Self-consistent modelling and qualitative comparison of mildly relativistic runaway electron dynamics with a closed flux surface formation model during tokamak startup

TL;DR

This paper introduces a self-consistent model for mildly relativistic runaway electrons integrated into a plasma initiation code, improving predictions of runaway electron behavior during tokamak startup.

Contribution

The novel DYON-RE model accounts for relativistic effects and flux surface formation, enhancing the accuracy of runaway electron predictions during tokamak startup.

Findings

DYON-RE accurately predicts plasma current, density, and temperature.

The model aligns with observed radiative temperature behaviors.
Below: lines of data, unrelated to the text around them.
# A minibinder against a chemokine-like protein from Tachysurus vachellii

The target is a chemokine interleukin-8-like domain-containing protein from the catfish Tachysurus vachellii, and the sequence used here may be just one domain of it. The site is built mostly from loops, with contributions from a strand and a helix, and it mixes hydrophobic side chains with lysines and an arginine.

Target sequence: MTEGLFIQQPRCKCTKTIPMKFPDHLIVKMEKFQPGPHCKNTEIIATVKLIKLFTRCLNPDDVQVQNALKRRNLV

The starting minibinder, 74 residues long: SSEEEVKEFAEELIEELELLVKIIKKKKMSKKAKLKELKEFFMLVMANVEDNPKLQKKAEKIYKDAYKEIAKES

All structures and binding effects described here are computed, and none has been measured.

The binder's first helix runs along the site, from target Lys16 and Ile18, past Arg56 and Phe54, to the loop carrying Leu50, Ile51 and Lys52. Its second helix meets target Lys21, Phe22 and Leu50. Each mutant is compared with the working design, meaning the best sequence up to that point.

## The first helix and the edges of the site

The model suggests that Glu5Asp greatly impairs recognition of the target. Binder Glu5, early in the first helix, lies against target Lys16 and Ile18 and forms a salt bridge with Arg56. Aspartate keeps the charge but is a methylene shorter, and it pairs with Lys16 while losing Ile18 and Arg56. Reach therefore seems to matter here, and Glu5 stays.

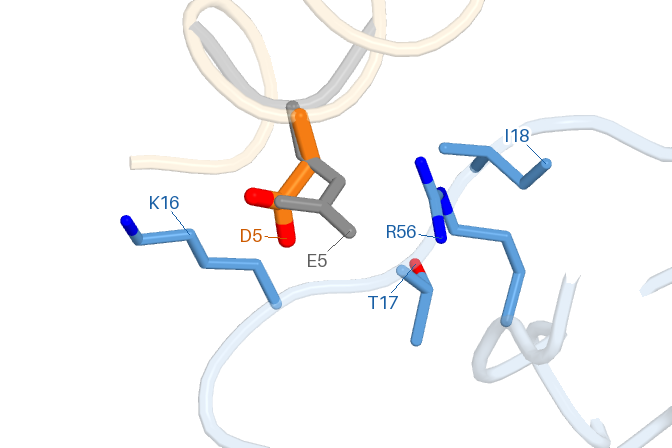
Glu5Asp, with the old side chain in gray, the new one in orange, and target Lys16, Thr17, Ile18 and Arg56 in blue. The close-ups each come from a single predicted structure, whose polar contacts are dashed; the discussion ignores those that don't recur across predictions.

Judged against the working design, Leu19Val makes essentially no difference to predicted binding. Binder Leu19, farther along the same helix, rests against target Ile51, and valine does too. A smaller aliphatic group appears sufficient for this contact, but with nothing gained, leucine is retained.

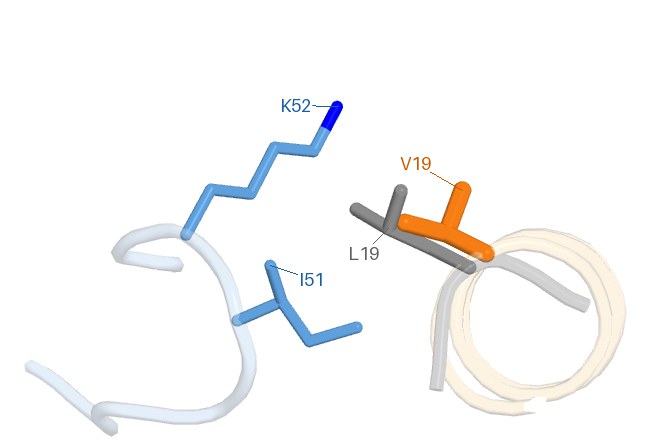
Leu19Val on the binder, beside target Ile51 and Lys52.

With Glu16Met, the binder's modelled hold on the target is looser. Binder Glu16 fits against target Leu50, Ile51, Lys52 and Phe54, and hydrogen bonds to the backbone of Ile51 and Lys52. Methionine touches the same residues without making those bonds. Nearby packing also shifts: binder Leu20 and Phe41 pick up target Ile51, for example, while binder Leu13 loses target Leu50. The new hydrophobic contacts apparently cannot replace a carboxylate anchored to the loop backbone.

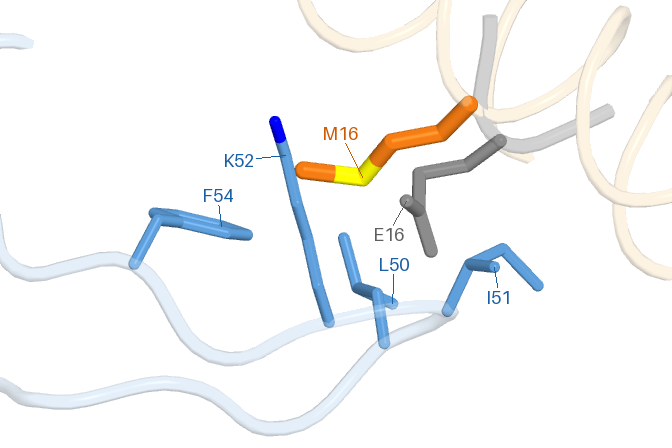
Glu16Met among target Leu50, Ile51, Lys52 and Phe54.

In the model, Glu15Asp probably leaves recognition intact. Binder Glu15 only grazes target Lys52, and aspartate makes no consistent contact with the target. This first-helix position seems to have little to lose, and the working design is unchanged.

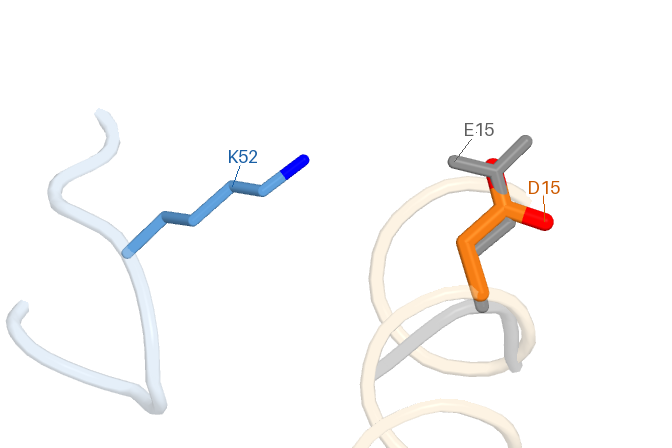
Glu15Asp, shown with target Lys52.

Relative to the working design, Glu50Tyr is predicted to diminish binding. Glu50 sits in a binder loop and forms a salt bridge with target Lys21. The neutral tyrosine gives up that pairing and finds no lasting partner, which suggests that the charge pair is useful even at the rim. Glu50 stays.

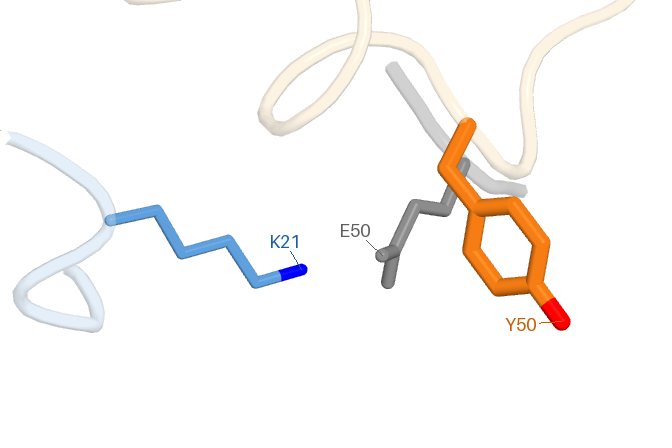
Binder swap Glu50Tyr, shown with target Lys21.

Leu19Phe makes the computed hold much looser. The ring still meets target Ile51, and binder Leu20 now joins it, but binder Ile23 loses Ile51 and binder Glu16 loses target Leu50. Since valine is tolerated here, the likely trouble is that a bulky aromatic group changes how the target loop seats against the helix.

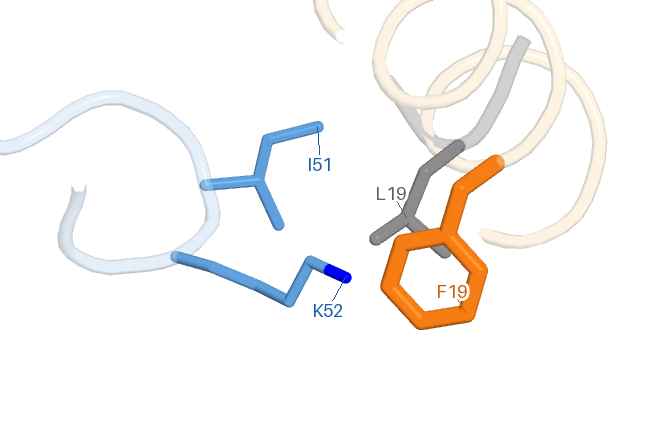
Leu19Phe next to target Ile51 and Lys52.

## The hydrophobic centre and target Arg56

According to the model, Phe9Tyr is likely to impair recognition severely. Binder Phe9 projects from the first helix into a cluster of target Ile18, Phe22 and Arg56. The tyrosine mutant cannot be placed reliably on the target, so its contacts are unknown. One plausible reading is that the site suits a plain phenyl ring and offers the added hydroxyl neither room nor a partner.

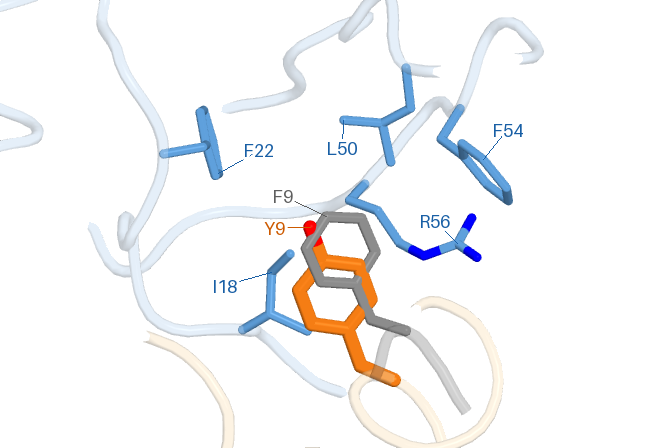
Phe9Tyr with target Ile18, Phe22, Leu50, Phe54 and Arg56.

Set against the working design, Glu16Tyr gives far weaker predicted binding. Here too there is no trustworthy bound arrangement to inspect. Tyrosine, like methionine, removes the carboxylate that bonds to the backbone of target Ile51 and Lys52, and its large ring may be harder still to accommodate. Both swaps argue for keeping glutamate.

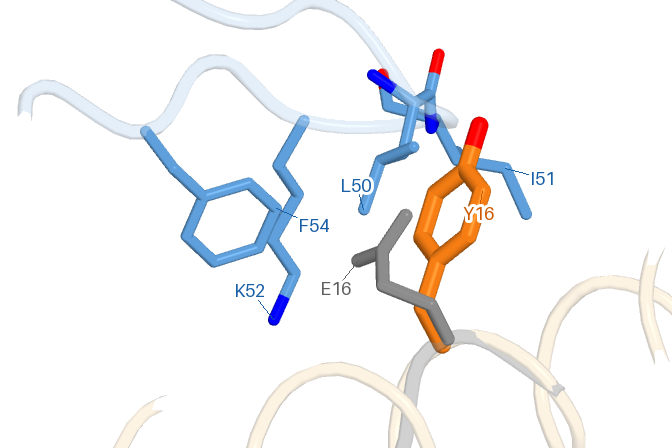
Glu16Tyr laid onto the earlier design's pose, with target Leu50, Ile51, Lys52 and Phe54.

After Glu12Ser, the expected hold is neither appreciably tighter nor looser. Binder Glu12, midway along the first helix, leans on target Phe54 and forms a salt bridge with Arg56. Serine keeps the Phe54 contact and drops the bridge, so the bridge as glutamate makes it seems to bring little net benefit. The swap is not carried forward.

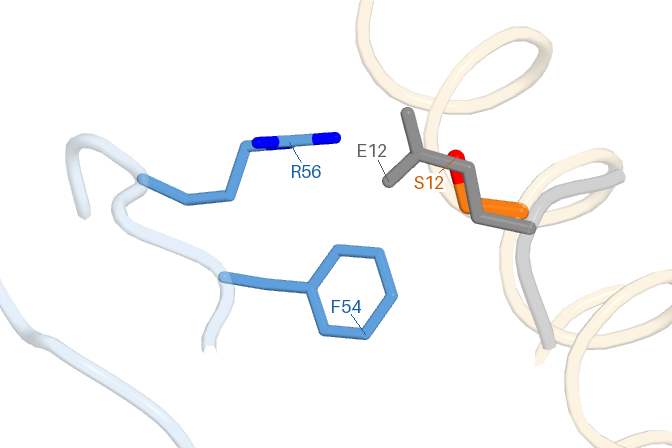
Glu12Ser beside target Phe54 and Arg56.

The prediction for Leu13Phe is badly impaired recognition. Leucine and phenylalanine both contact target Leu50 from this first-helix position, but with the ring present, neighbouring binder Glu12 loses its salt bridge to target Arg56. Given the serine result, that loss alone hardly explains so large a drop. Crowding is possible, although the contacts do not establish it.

It offers a framework for designing runaway-free startup scenarios.

Abstract

A model for mildly relativistic Runaway Electrons (REs) is developed in a reduced-kinetic form and qualitatively compared with radiation characteristics observed in KSTAR ohmic startup. The mildly relativistic correction not only alleviates runaway current overestimation but also accounts for the partial parallel confinement of the initial runaway seed under an open-field configuration during early burn-through. The model is self-consistently integrated in the state-of-the-art predictive plasma initiation code DYON (Hyun-Tae Kim et al 2022 Nucl. Fusion 62 126012), hereafter referred to as DYON-RE. DYON-RE provides an improved RE confinement model during the transition from an open to a closed magnetic configuration by employing a model-based description of closed flux surface formation validated in multi machines. We show prediction capability of DYON-RE in two representative discharges among KSTAR ohmic startups. DYON-RE reliably predicts key plasma parameters such as plasma current, density, and temperature and also implies the characteristic behavior of the radiative temperature measured by electron cyclotron emission diagnostics in agreement with experimental results. The proposed model offers a framework for designing runaway-free ohmic startup scenarios in CPD and ITER. Future experimental validation will further refine its predictive capabilities and broaden its practical application.